Nowadays, science can be said to have acquired a somewhat similar role in relation to humanity; the destiny of mankind lying in the hands of scientists. The time has thus come for some sort of Hippocratic Oath to be formulated for scientists. A solemn oath, or a pledge, taken when receiving the degree in science, would, at the least, have an important symbolic value, but it might also generate awareness and stimulate thoughts about the wider issues among young scientists.

We should also borrow from medicine another practice, of more recent origin: ethical committees to review research projects. In many countries, a research project that involves patients has to be approved by the ethical committee of the hospital, to ensure that the investigation will not put the patient’s health and welfare at a significant risk. This practice should be extended to research work in general, but in the first instance, perhaps, to the area of research that has a direct impact on the health of the population, namely, genetic engineering.

I suggest that ethical committees, composed of eminent scientists from different specialities, should be set up for the task of examining potentially harmful long-term effects of proposed research projects.
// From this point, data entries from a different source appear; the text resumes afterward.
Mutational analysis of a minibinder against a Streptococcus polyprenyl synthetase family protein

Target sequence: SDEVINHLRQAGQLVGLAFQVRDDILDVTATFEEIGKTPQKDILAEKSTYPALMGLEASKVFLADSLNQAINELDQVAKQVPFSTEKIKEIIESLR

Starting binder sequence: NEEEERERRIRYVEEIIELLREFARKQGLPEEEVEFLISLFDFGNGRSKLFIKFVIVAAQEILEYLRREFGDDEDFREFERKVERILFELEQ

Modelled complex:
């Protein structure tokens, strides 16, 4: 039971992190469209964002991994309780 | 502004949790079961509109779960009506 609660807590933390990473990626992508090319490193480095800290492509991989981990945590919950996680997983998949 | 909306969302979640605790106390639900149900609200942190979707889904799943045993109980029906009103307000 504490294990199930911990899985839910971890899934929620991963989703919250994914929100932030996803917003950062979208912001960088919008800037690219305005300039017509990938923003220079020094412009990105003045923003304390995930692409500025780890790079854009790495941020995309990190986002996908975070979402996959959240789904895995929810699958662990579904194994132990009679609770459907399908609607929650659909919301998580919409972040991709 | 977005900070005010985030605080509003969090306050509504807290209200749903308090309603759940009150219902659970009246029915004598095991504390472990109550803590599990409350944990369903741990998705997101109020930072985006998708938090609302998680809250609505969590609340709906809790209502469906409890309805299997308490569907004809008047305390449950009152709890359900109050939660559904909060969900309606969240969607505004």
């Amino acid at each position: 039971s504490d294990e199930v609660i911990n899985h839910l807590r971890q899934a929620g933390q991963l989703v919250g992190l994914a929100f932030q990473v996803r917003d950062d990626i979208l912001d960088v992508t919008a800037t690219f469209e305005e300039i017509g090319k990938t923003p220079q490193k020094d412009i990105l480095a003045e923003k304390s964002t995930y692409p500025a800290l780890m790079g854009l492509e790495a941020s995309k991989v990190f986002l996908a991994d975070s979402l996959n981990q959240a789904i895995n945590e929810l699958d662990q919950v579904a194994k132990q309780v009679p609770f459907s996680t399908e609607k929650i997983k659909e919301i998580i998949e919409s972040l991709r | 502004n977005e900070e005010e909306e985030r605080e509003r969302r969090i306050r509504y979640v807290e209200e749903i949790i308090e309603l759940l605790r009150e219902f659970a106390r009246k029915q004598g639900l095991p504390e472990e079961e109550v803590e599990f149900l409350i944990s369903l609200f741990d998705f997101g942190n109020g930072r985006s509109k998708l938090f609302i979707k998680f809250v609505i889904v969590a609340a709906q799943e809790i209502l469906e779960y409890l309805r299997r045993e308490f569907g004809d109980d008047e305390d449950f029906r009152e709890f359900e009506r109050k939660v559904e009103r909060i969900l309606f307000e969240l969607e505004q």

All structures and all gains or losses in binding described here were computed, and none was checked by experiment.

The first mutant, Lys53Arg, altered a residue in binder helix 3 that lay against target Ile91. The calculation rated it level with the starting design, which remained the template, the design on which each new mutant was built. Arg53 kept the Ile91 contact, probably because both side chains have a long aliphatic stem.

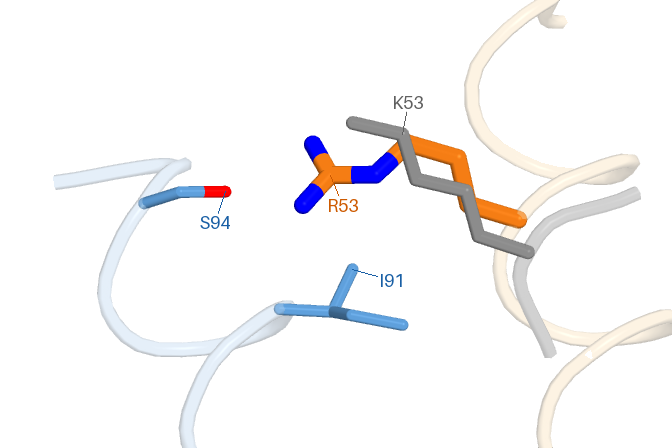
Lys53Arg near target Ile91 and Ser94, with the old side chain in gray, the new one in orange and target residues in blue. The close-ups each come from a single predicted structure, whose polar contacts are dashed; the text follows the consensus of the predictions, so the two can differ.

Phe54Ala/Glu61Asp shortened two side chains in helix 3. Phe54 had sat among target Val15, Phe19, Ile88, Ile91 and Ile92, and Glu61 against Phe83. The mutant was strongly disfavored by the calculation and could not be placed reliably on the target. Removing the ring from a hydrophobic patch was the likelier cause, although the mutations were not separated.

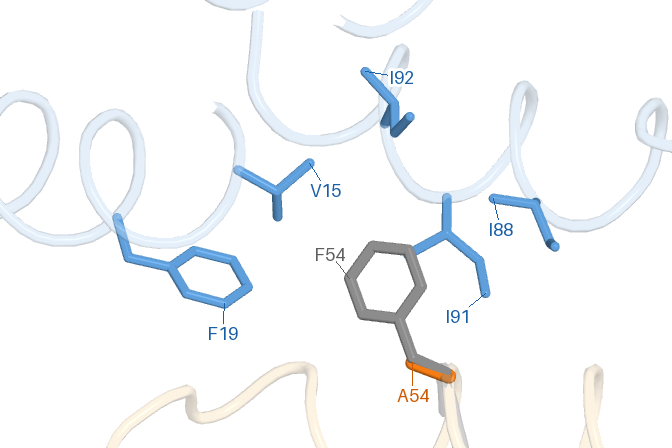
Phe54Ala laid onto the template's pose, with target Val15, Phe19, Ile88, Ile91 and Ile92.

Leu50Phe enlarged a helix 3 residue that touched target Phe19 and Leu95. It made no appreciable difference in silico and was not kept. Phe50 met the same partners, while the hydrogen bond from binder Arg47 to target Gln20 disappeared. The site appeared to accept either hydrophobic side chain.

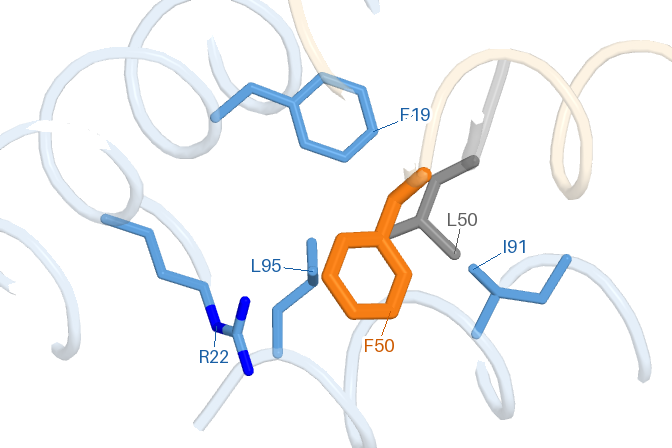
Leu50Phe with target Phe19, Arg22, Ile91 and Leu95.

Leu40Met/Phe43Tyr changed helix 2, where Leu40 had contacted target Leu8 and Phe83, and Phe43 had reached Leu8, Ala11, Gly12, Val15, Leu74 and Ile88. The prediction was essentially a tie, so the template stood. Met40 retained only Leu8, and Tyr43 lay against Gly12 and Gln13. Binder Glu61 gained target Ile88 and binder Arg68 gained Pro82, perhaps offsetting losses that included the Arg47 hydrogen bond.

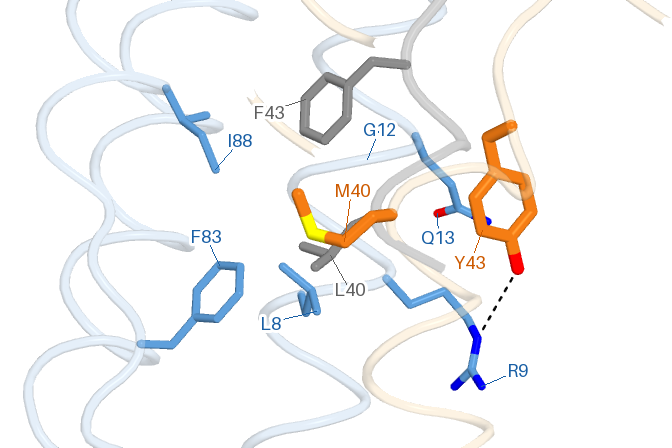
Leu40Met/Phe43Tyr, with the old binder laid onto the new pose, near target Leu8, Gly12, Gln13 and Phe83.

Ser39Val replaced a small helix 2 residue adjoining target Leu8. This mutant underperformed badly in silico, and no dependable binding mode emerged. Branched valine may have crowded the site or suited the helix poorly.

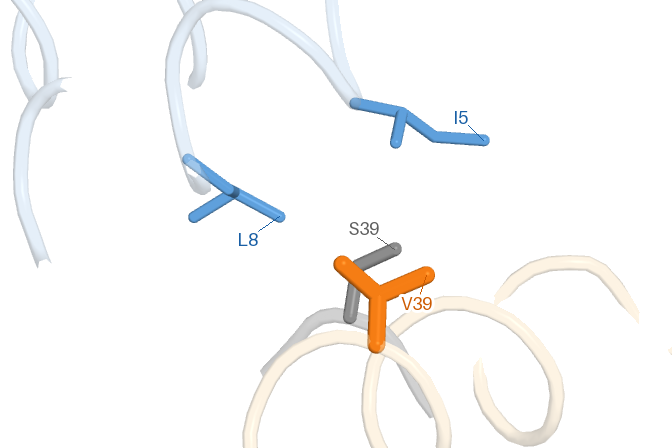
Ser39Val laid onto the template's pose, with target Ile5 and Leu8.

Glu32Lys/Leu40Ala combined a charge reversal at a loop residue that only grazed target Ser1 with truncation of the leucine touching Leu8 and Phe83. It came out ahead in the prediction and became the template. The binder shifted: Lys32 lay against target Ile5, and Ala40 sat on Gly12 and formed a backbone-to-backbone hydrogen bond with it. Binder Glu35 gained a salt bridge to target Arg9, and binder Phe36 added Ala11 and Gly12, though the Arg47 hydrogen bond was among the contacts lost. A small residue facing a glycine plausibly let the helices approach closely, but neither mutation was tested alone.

The ethical committees should work under the aegis of the national academy of sciences in the given country, but it is essential that the criteria used in the assessment of projects are agreed internationally by academies of sciences, so that the same standards are applied everywhere. This would entail a greater than hitherto involvement of academies of science in ethical matters, which is needed in any case.

The implementation of these proposals would go some way towards the prevention of harmful consequences of scientific research. It would enable the scientist’s creativity to fulfil its proper function: enhance our cultural and intellectual heritage, and, at the same time, protect the environment and improve the material lot of human beings, thus helping the establishment of an equitable and peaceful world.

* Sir Joseph Rotblat died on 31 August 2005.